**Your task:**
In the listing below, locate the line with "A: It ranks level" and the line with "Q: First-helix F11", then output both and everything between them exactly, minus any pictures.

**Dataset content:**

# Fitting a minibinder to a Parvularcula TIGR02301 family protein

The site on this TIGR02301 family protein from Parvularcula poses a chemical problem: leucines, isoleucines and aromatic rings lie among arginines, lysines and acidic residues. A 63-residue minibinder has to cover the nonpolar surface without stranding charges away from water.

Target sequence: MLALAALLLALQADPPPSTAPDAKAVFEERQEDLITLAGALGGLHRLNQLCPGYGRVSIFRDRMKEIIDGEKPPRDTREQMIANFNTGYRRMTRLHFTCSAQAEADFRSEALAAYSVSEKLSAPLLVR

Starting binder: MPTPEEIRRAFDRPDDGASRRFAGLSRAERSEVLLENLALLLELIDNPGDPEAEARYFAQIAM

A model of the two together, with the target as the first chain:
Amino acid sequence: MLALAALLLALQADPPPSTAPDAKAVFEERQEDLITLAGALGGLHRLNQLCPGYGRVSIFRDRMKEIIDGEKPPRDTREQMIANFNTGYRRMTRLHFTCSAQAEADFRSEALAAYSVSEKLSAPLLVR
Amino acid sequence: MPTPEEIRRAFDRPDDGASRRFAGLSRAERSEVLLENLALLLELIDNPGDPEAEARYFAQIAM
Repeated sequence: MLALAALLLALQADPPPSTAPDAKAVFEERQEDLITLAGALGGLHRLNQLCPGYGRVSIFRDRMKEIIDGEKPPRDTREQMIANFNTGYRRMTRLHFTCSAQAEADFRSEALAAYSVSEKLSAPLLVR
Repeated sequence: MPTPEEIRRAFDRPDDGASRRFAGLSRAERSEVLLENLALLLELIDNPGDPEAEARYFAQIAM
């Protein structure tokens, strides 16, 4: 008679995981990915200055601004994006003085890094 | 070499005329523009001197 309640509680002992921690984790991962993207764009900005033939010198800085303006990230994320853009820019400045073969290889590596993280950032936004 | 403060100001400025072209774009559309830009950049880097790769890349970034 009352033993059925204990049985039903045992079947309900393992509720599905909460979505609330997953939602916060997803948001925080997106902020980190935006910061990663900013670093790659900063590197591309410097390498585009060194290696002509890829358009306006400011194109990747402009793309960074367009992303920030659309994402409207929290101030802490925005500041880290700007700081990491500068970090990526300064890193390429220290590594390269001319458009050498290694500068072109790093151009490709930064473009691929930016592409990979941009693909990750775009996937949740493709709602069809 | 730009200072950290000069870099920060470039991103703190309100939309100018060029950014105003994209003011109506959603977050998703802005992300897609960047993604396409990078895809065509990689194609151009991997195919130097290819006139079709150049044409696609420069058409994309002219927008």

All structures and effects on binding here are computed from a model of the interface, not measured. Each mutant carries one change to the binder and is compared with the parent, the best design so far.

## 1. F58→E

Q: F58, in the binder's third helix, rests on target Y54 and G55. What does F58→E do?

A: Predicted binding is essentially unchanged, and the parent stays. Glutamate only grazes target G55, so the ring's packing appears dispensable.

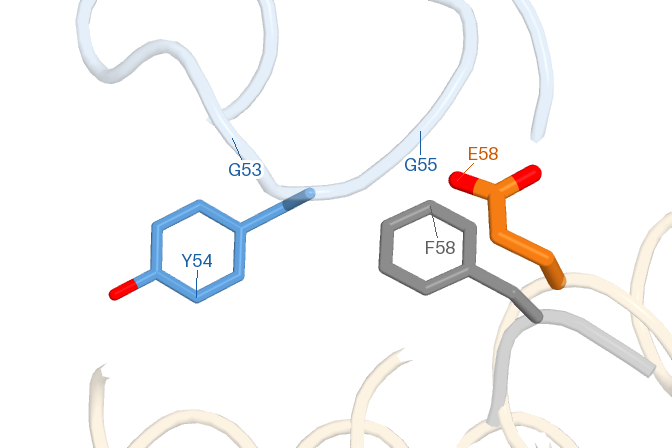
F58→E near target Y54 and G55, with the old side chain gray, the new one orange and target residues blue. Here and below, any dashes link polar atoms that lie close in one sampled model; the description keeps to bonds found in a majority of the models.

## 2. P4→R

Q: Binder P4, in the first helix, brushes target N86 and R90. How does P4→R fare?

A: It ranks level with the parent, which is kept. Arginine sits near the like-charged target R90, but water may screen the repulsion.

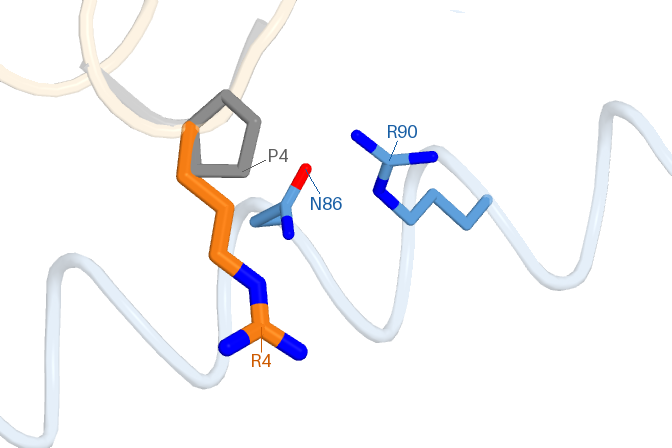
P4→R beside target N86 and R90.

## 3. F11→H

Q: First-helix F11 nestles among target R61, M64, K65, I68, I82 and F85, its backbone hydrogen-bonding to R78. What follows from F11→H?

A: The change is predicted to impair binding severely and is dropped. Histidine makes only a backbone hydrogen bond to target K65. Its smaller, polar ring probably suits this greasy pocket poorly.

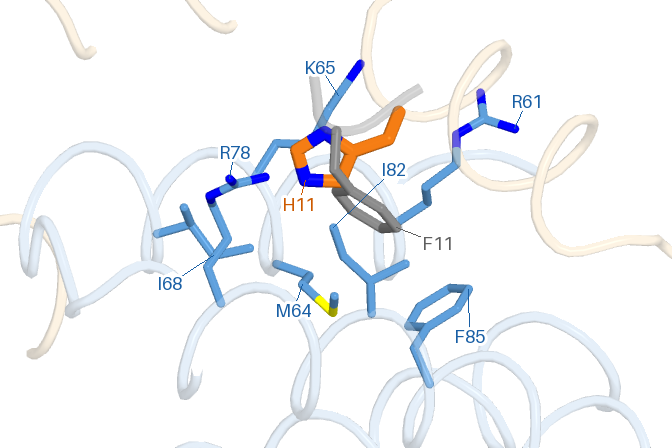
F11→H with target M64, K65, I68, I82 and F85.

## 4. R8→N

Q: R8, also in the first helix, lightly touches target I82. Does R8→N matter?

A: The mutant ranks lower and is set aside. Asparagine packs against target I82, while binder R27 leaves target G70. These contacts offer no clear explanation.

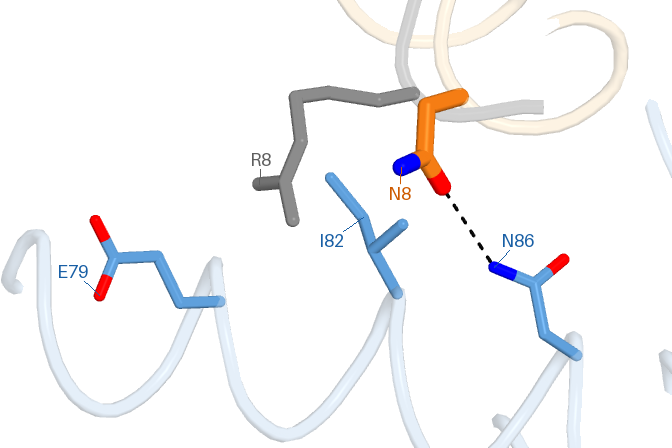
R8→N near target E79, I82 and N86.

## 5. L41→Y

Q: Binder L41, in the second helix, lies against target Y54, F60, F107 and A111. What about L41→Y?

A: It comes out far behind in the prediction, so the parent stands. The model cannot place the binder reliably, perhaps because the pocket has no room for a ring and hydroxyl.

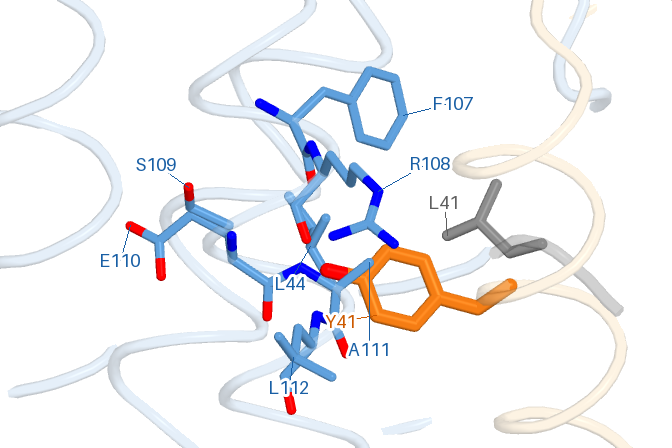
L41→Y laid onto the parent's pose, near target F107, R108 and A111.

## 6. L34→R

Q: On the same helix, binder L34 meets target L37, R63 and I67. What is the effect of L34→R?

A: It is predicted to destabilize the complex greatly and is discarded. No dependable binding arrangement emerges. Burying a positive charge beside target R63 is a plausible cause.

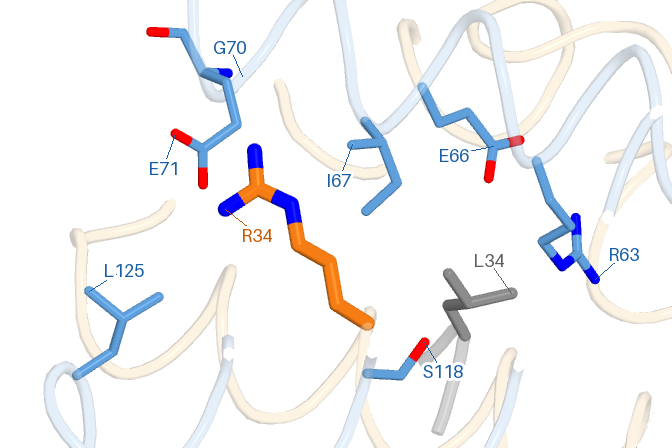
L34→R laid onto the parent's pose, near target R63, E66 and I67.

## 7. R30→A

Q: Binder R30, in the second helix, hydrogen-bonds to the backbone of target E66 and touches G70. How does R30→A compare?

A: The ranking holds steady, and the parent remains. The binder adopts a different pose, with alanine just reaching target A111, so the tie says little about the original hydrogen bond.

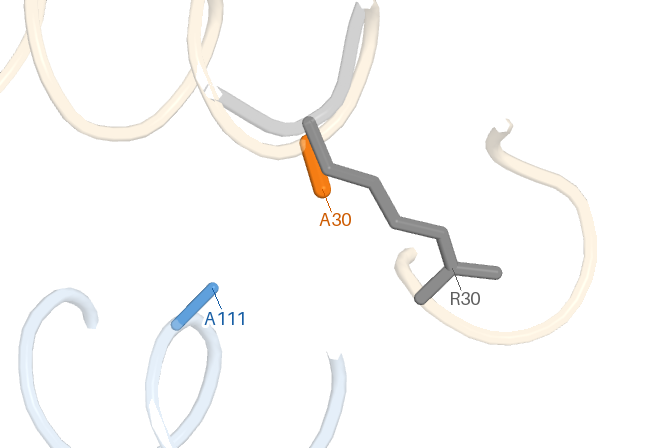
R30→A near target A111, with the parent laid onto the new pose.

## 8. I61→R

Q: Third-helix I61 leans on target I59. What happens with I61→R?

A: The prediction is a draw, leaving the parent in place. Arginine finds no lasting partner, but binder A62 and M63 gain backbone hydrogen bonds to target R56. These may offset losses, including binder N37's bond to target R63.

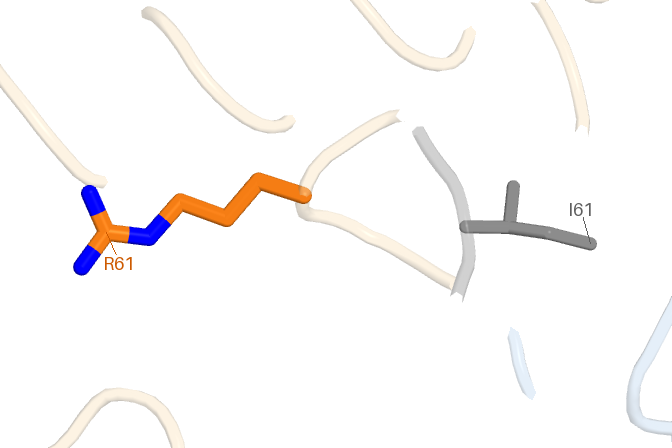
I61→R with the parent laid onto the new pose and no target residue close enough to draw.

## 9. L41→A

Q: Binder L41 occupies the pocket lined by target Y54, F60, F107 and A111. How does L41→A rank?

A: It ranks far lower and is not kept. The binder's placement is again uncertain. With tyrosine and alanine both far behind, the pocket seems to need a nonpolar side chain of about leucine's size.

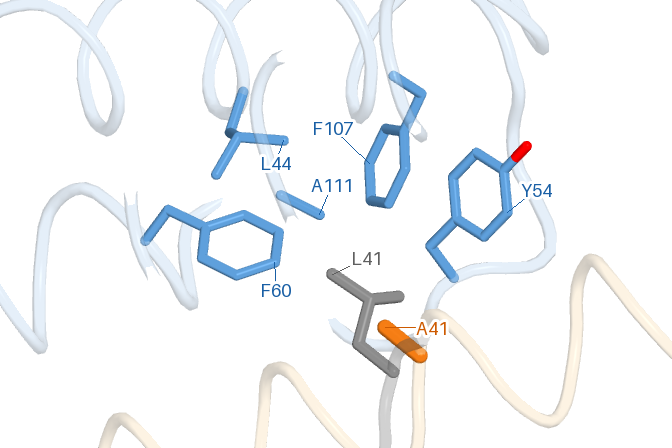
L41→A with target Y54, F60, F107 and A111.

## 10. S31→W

**Answer to the exercise:**
A: It ranks level with the parent, which is kept. Arginine sits near the like-charged target R90, but water may screen the repulsion.

P4→R beside target N86 and R90.

## 3. F11→H

Q: First-helix F11 nestles among target R61, M64, K65, I68, I82 and F85, its backbone hydrogen-bonding to R78. What follows from F11→H?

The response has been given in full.